___ Listed records ___
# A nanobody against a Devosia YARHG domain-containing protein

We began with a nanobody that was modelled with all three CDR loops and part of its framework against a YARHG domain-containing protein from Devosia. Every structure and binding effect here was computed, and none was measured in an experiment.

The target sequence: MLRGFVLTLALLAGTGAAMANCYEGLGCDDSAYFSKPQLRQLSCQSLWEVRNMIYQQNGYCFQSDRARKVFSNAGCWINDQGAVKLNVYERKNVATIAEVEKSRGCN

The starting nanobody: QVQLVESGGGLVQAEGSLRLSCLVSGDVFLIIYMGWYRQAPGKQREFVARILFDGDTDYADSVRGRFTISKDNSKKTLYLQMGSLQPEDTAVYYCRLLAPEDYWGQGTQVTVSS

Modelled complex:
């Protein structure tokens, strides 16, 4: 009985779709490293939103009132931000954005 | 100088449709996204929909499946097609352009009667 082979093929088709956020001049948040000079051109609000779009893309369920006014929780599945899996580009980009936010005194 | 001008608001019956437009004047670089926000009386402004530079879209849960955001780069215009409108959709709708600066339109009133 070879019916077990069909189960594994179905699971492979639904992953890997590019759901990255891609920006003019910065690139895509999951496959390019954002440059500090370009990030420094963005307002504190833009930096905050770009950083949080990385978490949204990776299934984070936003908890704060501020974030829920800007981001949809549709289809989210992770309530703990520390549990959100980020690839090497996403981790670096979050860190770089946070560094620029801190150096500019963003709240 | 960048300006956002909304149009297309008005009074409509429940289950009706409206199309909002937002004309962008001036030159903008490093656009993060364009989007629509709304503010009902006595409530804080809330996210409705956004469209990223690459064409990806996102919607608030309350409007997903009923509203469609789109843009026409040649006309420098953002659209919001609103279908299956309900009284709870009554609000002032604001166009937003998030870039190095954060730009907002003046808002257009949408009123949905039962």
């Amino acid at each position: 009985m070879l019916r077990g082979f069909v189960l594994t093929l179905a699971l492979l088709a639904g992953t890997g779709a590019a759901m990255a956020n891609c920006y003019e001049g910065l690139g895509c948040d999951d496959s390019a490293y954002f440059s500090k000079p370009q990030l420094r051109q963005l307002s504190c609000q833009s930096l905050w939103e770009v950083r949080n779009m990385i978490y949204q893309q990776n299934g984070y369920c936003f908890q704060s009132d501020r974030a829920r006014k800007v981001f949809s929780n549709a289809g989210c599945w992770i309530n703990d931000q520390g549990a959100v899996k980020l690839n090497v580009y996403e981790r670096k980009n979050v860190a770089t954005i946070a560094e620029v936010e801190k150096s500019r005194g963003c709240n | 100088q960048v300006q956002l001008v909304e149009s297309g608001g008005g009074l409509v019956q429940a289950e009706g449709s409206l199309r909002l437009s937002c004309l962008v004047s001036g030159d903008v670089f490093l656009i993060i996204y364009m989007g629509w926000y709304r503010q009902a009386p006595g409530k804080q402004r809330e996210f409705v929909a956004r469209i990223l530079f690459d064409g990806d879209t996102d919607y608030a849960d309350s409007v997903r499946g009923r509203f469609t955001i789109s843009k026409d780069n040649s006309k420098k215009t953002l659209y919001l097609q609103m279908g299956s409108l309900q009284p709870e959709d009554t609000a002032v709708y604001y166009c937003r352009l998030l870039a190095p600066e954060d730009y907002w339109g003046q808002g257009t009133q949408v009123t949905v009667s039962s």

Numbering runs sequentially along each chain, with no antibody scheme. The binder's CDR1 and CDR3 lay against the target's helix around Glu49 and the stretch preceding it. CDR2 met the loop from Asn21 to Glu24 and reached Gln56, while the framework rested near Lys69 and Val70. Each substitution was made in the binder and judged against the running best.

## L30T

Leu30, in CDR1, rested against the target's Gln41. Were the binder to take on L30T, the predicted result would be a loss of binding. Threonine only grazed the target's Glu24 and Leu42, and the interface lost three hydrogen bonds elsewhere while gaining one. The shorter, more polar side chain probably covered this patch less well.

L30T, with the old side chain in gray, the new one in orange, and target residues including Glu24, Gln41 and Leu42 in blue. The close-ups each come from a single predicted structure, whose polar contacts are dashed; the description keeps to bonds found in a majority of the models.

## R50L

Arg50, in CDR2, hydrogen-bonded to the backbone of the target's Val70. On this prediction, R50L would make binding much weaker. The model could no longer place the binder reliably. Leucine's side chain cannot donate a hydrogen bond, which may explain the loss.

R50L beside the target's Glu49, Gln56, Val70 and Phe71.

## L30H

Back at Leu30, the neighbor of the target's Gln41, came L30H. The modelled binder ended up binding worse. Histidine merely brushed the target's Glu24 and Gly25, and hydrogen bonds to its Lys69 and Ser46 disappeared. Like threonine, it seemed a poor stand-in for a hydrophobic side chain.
___
___ Listed records ___
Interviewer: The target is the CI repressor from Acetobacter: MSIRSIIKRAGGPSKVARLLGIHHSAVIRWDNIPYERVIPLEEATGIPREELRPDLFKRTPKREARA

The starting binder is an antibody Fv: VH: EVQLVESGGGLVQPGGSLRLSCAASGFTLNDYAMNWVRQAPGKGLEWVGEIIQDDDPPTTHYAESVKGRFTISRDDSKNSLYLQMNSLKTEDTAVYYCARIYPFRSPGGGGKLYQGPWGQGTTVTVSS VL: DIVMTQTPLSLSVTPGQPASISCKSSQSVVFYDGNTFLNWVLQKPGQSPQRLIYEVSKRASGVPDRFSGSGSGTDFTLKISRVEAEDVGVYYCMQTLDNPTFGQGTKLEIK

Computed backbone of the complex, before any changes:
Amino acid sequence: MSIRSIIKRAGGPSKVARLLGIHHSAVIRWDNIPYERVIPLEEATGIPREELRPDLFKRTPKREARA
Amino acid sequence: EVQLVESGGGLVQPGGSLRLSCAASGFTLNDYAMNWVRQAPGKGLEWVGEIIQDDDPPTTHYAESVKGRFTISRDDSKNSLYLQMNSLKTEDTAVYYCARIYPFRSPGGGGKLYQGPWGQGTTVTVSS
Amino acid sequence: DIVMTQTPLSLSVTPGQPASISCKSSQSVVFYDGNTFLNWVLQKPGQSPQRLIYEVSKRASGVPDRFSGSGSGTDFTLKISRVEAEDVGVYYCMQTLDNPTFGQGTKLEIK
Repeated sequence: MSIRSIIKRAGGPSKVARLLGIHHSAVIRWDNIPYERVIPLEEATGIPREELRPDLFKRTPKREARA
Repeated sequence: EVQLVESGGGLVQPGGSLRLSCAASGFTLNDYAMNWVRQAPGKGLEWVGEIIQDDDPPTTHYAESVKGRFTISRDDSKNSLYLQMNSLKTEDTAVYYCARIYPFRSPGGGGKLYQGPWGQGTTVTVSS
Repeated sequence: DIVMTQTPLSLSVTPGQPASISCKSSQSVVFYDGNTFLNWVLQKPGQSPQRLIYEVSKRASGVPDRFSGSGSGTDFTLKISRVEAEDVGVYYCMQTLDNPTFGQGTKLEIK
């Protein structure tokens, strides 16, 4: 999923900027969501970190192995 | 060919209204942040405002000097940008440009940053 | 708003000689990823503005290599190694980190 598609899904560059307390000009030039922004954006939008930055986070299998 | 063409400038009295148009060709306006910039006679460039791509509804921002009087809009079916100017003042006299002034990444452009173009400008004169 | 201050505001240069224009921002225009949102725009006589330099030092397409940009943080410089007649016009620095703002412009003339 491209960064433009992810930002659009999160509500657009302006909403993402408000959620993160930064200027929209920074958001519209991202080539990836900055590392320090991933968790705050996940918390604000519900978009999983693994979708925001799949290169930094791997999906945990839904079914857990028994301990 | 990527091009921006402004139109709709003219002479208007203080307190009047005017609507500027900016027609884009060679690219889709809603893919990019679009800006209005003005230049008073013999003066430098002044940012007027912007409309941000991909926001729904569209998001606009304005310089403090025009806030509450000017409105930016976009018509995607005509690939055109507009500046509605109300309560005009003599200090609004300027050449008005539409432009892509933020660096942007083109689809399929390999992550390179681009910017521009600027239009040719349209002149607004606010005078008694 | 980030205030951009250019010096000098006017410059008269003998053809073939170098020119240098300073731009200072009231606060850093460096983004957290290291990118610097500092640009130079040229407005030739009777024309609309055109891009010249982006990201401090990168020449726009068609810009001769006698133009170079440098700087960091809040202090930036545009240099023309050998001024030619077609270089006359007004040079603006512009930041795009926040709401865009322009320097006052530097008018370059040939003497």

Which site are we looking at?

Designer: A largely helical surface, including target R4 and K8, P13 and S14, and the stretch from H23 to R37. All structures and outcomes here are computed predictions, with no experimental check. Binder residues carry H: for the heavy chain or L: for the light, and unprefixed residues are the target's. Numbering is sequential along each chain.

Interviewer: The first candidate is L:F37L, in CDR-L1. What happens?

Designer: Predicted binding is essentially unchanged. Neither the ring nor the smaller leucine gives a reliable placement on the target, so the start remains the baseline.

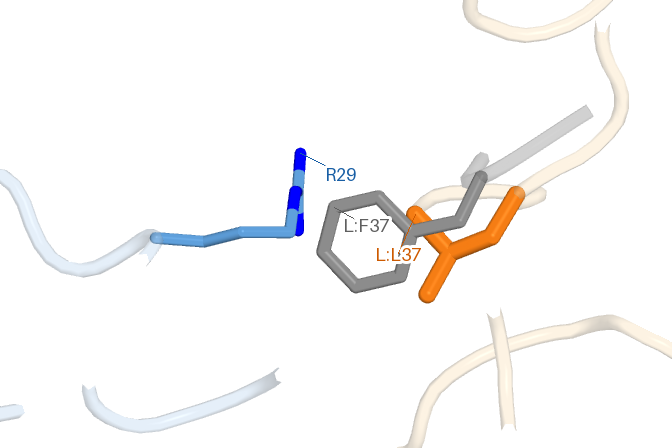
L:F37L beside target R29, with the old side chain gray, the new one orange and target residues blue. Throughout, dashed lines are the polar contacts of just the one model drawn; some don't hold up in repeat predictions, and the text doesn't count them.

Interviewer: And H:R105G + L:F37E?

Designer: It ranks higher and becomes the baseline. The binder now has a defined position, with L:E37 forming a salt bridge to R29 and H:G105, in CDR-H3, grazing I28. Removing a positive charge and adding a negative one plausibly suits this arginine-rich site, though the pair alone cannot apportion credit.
___
___ Listed records ___
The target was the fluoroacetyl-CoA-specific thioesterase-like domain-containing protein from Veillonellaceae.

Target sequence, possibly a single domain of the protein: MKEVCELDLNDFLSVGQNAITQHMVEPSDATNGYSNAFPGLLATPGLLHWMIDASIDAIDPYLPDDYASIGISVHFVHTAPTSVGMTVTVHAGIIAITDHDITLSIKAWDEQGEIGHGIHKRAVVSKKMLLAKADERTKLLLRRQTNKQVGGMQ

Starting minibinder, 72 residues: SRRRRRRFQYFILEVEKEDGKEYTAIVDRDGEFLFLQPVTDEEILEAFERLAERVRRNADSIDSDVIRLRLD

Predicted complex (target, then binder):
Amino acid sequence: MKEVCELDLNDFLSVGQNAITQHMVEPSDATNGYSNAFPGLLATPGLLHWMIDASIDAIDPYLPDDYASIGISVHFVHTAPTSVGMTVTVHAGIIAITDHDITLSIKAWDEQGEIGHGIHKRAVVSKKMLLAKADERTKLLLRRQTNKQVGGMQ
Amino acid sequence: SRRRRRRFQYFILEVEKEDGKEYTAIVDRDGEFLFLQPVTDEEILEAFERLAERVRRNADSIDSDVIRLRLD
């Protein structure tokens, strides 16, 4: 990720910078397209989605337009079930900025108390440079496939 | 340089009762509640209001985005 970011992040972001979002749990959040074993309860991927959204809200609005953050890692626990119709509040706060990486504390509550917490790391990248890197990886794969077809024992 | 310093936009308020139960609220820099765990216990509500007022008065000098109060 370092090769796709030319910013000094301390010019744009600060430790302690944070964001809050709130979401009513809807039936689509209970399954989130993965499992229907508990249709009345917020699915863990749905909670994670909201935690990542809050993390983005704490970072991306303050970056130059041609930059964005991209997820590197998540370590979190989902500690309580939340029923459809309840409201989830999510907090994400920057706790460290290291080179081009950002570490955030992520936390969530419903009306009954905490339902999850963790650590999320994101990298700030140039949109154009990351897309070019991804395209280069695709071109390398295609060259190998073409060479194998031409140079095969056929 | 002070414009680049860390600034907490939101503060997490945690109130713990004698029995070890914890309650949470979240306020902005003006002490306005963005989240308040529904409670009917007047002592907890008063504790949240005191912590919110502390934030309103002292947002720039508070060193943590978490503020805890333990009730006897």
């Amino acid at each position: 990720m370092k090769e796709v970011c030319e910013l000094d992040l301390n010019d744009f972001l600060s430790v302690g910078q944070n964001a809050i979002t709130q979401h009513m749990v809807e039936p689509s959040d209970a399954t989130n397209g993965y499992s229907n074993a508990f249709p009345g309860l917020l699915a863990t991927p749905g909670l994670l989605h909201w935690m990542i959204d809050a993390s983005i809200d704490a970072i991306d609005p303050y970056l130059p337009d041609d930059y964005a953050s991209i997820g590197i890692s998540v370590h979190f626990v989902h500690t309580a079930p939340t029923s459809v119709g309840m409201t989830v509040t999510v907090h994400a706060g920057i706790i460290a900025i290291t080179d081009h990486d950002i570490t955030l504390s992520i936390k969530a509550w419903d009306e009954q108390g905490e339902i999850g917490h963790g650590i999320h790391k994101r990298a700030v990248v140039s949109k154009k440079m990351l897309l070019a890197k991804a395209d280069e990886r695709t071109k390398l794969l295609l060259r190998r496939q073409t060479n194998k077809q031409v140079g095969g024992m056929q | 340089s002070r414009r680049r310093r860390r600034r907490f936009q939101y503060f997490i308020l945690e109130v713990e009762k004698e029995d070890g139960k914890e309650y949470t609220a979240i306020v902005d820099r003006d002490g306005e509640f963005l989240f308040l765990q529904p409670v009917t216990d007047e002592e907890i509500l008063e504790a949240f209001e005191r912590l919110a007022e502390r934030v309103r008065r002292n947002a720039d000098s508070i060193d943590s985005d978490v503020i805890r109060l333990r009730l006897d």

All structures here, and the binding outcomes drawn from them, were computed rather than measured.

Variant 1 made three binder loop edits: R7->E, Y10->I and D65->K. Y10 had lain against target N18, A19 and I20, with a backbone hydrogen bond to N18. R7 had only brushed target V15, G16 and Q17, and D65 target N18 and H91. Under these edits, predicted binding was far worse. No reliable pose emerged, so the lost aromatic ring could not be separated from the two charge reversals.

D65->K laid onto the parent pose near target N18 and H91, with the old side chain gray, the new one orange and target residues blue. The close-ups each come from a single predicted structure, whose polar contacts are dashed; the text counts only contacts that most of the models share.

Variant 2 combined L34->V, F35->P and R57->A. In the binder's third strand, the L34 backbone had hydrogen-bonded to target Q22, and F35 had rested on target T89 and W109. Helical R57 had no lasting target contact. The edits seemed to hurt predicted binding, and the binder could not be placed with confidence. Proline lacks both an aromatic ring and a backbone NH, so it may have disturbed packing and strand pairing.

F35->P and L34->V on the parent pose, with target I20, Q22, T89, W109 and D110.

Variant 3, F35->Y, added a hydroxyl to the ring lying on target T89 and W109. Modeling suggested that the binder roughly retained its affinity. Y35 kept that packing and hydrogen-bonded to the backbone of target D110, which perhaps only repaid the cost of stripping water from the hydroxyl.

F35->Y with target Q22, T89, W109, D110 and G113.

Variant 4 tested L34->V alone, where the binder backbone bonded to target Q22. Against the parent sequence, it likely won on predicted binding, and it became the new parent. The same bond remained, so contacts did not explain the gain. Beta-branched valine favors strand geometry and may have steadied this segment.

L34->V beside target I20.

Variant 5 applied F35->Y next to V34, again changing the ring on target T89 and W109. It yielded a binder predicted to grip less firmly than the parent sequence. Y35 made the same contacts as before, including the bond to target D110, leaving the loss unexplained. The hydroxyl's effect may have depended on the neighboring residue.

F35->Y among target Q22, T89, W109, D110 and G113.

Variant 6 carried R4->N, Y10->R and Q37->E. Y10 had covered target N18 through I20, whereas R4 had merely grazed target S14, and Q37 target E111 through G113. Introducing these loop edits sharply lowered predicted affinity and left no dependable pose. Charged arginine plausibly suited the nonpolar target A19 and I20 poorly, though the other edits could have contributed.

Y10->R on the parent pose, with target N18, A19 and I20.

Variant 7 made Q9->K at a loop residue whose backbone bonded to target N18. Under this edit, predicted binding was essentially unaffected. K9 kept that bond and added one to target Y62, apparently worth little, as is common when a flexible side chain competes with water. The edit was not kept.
___
*Problem description*
The required output is every line above from the one with "Y10->R on the" down to the one with "Variant 7 made", restated word for word, ends included.

*Solution for this problem*
Y10->R on the parent pose, with target N18, A19 and I20.

Variant 7 made Q9->K at a loop residue whose backbone bonded to target N18. Under this edit, predicted binding was essentially unaffected. K9 kept that bond and added one to target Y62, apparently worth little, as is common when a flexible side chain competes with water. The edit was not kept.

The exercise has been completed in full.